Drupal Module of the Week

Our first installment of "Drupal Module of the Week". A weekly post about a new module that we like around the office, currently using in a project, or some that we're even incorporating into our Fuse Drupal Base Install.

So right off the bat, we're going to cheat just to get up to speed and cover all the obvious basics. These are the ones that we blindly download for every new Drupal install. Most of us black out and let our auto-pilot click in. The next installment will be a lot more in depth.
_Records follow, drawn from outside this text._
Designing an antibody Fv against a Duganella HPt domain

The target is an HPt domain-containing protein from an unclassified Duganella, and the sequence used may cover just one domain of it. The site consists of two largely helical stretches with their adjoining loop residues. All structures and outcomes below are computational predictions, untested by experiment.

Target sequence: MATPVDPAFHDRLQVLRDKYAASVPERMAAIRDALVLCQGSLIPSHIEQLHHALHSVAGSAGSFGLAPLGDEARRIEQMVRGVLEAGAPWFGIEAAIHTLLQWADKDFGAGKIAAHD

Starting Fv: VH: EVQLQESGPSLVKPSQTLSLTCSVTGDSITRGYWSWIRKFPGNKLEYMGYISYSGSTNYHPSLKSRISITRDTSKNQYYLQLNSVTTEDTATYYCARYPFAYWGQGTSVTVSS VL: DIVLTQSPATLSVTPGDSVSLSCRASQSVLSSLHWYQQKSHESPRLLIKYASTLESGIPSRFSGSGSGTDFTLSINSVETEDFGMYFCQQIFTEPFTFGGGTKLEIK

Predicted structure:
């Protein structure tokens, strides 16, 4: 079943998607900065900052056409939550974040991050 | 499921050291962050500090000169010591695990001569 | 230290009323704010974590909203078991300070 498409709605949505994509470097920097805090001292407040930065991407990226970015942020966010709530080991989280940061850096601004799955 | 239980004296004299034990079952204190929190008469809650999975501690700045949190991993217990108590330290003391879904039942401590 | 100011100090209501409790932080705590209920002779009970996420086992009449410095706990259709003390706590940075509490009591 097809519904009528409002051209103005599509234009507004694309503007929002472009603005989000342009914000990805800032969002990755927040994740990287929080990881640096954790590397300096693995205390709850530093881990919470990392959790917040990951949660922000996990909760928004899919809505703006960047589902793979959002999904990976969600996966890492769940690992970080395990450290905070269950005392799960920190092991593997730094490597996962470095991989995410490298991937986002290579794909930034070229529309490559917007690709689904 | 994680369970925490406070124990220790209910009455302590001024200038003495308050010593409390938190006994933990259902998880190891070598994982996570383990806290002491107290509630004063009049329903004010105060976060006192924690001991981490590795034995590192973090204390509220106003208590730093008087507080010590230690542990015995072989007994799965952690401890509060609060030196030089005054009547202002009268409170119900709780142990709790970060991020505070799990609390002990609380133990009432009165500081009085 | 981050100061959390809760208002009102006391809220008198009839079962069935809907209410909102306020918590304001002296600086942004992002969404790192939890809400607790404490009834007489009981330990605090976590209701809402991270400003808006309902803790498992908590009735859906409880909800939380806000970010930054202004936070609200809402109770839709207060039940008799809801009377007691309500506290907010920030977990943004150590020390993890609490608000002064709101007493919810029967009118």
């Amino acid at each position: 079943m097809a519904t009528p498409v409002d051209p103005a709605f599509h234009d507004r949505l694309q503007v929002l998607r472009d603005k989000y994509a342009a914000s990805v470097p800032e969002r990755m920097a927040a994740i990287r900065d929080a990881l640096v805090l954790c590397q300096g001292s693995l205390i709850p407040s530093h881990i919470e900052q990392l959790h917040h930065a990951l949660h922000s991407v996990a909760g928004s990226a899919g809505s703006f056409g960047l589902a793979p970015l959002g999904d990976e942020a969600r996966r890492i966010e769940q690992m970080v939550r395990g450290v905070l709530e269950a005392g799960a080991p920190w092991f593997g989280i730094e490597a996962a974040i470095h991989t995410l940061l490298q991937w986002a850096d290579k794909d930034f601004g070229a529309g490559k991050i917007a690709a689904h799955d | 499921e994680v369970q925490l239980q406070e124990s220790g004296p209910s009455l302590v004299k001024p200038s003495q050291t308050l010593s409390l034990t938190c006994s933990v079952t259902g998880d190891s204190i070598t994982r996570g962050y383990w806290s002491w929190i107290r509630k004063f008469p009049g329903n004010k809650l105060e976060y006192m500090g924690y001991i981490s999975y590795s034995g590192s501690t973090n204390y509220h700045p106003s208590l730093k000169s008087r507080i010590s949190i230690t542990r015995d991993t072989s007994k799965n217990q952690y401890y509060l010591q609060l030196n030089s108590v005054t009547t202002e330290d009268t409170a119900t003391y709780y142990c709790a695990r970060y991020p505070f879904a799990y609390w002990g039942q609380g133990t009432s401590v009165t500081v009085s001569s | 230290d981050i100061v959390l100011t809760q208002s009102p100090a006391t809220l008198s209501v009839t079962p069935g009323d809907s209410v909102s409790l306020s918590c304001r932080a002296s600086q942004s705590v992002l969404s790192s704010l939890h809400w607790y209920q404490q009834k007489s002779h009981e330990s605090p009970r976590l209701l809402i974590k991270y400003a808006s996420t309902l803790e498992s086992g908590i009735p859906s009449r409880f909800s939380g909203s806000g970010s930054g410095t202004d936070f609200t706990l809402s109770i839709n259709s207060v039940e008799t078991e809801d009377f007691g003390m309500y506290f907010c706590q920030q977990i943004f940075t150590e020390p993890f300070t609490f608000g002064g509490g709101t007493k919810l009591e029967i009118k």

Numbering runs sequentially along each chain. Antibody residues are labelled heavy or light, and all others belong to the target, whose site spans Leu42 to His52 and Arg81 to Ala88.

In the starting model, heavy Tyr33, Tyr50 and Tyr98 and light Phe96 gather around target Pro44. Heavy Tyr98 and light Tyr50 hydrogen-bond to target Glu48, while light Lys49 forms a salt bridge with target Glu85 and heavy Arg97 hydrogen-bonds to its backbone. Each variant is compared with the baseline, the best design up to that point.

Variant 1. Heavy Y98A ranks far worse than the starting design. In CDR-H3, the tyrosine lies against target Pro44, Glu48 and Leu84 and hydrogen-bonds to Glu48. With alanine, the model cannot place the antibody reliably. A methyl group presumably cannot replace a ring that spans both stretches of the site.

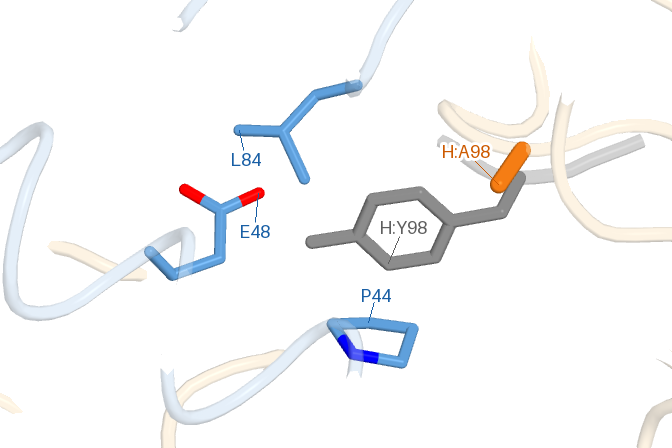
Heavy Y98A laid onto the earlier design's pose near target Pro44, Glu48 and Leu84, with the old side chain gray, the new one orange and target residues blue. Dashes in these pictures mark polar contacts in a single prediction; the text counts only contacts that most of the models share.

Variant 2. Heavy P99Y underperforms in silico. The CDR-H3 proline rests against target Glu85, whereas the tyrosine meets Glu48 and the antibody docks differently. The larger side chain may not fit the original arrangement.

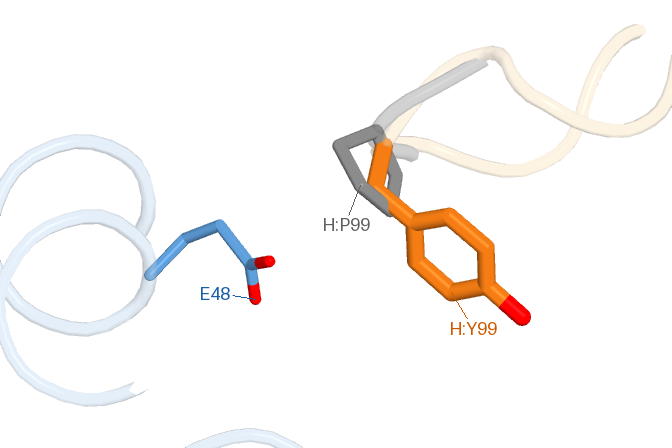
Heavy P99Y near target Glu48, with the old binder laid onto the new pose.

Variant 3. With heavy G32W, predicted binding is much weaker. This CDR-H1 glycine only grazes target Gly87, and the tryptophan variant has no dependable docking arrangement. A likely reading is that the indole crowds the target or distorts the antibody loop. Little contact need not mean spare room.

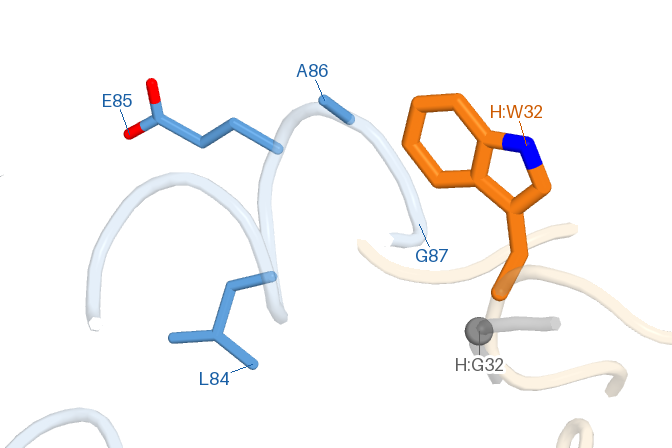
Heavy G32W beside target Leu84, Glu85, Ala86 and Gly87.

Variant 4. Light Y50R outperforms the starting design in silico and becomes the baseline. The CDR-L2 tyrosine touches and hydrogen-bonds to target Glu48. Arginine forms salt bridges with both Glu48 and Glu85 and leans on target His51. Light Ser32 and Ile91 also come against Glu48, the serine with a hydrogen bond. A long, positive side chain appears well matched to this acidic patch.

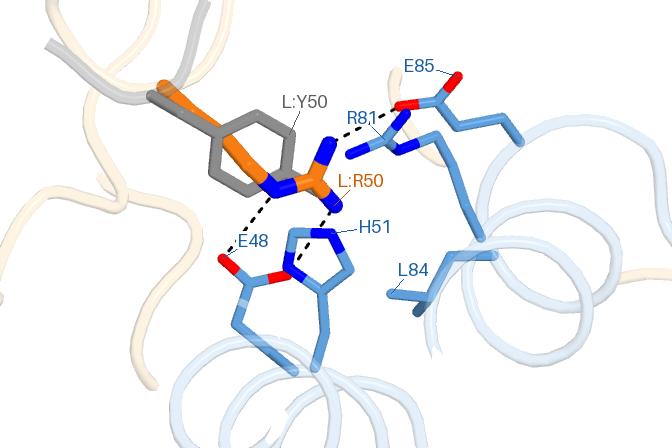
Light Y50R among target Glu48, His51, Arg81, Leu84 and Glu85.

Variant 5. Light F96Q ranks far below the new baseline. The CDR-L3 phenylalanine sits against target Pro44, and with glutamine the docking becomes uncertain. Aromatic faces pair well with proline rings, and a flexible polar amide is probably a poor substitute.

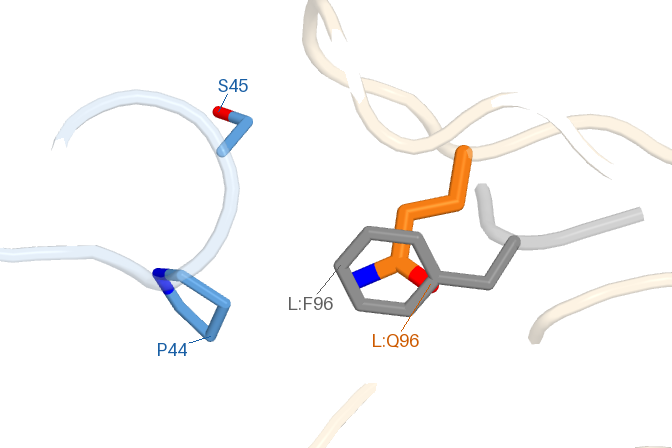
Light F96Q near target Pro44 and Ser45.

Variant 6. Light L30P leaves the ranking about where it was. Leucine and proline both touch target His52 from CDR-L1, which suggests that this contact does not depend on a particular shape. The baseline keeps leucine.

  1. CCK - The Content Creation Kit allows you to create and add custom fields to nodes. On a fresh install of Drupal, you get a few content types and you can create a few more, but they're all stuck with only having a title and a body. With CCK you can add any number of fields, with any type of content within them. Turn on the filefield and you can upload pdf's, grab the imagefield and your content type can handle images like a pro. Numbers, maps, audio files, etc... On top of all that, it integrates so awesomely with our next favourite module. CCK is working it's way into Drupal core for version 7, but for now it's one of our favourite contrib modules.
  2. Views - Views gives you almost SQL level control over your data. If you want to combine a couple different content types, remove a few fields, display the number of comments and only show 6 results with a pager, you can do it with Views.
  3. Token - Token is basically a dynamic search and replace for data on your site. You can use it with a ton of modules to mark a placeholder and have the token replaced with a title, username, node id, etc... Pathauto takes advantage of the token API quite extensively.
  4. Pathauto - Pathauto helps us out with our clean urls. On sites that publish a lot of content, pathauto takes the title, strips out penny words and non-alphanumeric characters and replaces spaces with dashes to give you a nice looking SERF. There are a bunch of options included as well that allow for even more flexibility and customisation including different rewrite rules depending on content type and taxonomy term used.
  5. Administration Menu - Once you start theming up a storm and remove that side menu that used to give you such quick access to the admin section, you'll end up having to type in /admin an awful lot. Which can make you feel like you're a little more badass, but it does get tedious. Enter Administration menu. Really nice, simple, and gives you quick access to everything you need. It can also be stripped down with permissions to give a nice content creation menu for your site without impacting your site design at all.
  6. Devel - Devel is a handy module when you're developing a custom module or when you're developing a custom theme. It's a sort of Firebug and debugger all in one for Drupal. One of the handiest features is it's ability to "walk up" the theme stack to find out exactly what template file is controlling the output of any dynamic data on the screen. Also, stop using print_r and var_dump. Use dpr() for print_r() and dvr() for var_dump().